Malgré la destruction des cellules épithéliales de l’intestin moyen lors de leur réplication, les rickettsies semblent causer peu de dommages à leur vecteur. En effet, les puces sont infectées à vie et leurs traits de vie ne semble pas altérés. Cela peut s’expliquer par le fait que les cellules épithéliales sont remplacées à un rythme suffisamment rapide pour contrer les effets néfastes de l’infection (Valbuena et Walker, 2009).

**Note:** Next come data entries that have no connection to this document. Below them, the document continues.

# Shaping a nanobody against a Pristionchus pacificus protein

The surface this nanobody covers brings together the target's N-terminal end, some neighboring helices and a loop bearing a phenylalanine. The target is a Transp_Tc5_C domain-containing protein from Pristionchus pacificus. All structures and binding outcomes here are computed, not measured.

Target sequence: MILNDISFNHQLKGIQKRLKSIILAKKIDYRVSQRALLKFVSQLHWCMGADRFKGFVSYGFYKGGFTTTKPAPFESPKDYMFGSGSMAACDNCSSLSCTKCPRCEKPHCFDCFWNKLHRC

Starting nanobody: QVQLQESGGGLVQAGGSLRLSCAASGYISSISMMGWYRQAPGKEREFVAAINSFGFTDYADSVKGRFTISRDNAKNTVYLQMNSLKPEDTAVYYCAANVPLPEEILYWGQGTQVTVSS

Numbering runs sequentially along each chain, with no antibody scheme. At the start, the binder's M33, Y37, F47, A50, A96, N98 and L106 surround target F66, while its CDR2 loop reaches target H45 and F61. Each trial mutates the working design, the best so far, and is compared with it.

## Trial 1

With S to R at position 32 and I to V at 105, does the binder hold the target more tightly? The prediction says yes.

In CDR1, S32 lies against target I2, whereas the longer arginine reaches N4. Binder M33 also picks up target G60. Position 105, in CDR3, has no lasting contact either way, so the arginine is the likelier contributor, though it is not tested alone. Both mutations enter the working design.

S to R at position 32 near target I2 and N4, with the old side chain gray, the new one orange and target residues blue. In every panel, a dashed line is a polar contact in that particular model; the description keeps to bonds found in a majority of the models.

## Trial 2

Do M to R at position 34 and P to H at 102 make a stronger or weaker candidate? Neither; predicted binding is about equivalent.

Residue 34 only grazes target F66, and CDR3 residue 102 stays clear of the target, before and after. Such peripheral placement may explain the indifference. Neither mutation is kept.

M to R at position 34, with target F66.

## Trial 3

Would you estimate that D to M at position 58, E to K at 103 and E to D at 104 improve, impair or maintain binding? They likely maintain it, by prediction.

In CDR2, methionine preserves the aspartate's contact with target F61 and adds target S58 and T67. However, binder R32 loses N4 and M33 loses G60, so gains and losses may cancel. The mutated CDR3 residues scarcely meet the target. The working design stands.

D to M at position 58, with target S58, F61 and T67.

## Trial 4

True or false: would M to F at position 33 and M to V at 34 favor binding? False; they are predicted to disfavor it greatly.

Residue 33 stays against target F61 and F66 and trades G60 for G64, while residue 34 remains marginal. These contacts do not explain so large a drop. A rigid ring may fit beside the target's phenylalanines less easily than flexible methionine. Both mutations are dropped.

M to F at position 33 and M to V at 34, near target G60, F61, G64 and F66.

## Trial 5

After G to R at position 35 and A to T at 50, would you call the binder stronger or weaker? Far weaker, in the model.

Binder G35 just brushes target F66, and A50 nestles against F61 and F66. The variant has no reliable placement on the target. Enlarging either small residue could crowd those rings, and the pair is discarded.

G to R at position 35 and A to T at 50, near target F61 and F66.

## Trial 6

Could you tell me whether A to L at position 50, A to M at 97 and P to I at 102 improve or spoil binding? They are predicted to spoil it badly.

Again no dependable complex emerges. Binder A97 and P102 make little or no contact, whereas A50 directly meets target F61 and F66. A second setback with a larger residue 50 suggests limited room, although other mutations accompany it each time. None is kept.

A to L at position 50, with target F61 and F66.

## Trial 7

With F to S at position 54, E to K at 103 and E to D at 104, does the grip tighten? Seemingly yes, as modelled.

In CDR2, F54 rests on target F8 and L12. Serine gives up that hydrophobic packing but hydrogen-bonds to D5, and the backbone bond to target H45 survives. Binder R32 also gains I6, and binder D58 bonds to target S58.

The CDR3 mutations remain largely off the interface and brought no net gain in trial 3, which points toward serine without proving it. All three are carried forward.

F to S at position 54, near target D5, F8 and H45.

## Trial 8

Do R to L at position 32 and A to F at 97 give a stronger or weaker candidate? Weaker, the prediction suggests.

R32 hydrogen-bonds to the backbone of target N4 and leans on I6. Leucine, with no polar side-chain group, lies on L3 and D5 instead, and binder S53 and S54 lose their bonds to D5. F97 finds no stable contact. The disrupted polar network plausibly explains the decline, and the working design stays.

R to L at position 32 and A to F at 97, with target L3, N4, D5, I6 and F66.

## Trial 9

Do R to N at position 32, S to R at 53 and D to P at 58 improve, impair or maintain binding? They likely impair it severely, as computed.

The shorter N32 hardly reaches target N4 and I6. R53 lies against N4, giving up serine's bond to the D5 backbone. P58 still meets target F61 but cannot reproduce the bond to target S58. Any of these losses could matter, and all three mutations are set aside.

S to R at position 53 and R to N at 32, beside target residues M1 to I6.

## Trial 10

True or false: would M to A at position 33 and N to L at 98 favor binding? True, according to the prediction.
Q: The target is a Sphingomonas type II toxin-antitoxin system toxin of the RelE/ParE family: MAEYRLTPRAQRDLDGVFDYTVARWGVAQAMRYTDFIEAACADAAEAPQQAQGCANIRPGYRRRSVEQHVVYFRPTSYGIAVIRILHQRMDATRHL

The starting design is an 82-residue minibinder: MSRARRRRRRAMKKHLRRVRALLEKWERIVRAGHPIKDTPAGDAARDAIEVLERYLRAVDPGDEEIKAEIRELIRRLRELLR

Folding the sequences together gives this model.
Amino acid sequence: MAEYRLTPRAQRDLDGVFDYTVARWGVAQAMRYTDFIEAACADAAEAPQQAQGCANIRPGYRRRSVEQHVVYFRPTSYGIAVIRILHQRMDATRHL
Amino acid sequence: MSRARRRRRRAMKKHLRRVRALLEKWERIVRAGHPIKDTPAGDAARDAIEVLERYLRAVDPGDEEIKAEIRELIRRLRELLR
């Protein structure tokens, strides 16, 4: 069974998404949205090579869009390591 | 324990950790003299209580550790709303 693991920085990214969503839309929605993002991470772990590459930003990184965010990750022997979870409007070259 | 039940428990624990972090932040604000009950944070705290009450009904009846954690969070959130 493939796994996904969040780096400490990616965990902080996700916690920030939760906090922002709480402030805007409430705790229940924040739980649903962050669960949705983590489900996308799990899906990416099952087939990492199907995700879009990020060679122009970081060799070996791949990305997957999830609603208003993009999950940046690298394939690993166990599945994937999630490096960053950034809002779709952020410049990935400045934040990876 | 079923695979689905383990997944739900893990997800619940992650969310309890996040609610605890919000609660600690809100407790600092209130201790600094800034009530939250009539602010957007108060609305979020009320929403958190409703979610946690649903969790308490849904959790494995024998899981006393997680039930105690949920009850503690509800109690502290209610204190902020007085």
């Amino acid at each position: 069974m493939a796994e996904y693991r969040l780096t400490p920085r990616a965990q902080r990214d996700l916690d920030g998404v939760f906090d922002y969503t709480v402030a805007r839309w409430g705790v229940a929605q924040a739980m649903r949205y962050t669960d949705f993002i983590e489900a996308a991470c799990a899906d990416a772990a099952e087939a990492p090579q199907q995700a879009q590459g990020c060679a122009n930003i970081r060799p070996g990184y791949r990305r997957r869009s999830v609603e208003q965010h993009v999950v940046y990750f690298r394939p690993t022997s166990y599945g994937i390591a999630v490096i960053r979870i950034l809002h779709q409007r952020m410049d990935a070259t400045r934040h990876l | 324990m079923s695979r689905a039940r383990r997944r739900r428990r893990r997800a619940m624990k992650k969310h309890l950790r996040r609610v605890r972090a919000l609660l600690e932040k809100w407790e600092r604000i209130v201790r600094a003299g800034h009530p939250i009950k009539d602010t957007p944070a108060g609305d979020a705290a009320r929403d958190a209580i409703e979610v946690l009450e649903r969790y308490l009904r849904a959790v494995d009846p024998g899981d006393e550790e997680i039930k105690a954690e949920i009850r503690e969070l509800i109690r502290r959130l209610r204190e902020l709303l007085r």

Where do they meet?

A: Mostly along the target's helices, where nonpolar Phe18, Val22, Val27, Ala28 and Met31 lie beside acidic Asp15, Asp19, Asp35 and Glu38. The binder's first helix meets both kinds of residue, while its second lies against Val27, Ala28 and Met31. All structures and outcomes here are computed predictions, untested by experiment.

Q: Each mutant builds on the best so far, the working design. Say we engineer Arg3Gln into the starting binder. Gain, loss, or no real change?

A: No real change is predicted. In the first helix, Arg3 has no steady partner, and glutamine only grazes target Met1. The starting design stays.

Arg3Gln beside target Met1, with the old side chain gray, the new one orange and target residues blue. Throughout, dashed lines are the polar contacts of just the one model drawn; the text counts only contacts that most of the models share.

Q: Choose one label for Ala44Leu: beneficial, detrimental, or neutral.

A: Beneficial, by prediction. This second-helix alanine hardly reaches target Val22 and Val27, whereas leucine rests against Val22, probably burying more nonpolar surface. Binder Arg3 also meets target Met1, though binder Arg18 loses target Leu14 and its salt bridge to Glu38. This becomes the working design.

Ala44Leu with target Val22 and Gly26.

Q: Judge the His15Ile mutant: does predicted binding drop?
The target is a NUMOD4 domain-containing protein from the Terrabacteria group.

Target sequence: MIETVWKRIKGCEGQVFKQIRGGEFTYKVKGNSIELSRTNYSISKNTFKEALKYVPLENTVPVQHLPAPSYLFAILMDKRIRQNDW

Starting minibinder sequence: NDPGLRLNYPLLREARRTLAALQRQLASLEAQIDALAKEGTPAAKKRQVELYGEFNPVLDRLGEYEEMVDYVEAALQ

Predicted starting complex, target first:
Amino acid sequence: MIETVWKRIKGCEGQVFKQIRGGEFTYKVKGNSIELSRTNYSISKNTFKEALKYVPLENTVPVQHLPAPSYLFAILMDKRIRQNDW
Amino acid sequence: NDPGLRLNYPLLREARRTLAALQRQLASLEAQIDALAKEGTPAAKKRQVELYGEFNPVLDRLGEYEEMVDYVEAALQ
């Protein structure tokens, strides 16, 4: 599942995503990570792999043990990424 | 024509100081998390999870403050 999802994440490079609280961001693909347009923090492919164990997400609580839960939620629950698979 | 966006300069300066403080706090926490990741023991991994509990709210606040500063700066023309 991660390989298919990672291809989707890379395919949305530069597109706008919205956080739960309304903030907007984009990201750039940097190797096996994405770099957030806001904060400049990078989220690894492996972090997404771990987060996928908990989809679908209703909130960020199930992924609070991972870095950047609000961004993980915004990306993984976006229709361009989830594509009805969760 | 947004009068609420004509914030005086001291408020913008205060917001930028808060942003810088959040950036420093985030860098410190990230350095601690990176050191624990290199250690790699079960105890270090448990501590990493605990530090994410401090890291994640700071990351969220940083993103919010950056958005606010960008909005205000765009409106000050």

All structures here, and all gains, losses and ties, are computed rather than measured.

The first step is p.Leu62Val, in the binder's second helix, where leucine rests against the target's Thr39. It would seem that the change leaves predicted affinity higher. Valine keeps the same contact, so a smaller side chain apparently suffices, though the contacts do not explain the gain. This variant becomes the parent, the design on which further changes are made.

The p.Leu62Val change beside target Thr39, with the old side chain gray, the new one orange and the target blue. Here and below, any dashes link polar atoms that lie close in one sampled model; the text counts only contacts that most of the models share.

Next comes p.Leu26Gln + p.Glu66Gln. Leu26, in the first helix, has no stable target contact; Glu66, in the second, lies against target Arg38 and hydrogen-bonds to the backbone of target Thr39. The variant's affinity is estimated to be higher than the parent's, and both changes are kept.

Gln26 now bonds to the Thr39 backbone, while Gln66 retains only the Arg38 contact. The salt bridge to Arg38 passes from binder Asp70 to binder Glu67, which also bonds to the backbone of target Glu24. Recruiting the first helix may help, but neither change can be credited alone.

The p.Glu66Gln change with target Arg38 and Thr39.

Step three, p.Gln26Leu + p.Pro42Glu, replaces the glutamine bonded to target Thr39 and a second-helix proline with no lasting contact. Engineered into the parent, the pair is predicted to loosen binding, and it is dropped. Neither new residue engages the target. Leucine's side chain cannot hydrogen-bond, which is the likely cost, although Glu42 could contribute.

Les rickettsies, selon les espèces, peuvent être transmises à l’Homme et autres vertébrés par divers moyens. Tout d’abord, R. felis serait transmise via la piqûre d’un arthropode infecté. En effet, R. felis a été détectée dans les glandes salivaires de puces C. felis infectées ce qui suggère que la sécrétion de salive infectieuse pendant l’alimentation est un mode possible de transmission aux hôtes

40

mammifères (Macaluso et al., 2008). Une séroconversion a été observée chez des chats exposés à des puces contaminées par R. felis et l’ADN de cette rickettsie a été amplifiée dans le sang de ces hôtes (Wedincamp et Foil, 2000). Pour R. typhi, le mécanisme le plus efficace semble être l’inoculation de déjections contaminées par voie cutanée ou conjonctivale (Azad et Beard, 1998). En effet, une personne peut se contaminer elle-même via ses mains souillées de déjections de puces infectées en se frottant les yeux et s’inoculer directement les bactéries dans la conjonctive oculaire (Ghosn et Bossi, 2005). Cependant, comme R. felis est retrouvée dans les déjections de puce, une transmission par inoculation de ces dernières est envisageable suite à une griffure ou à une morsure accidentelle (Reif et al., 2011). De même, il semblerait que R. typhi soit transmise, dans une moindre mesure, par régurgitation des bactéries au moment de la piqûre (Azad, 1990 ; Eisen et Gage, 2012). L’infection par inhalation de suspensions aériennes contenant des matières fécales de puces infectées a également été décrite (Eisen et Gage, 2012).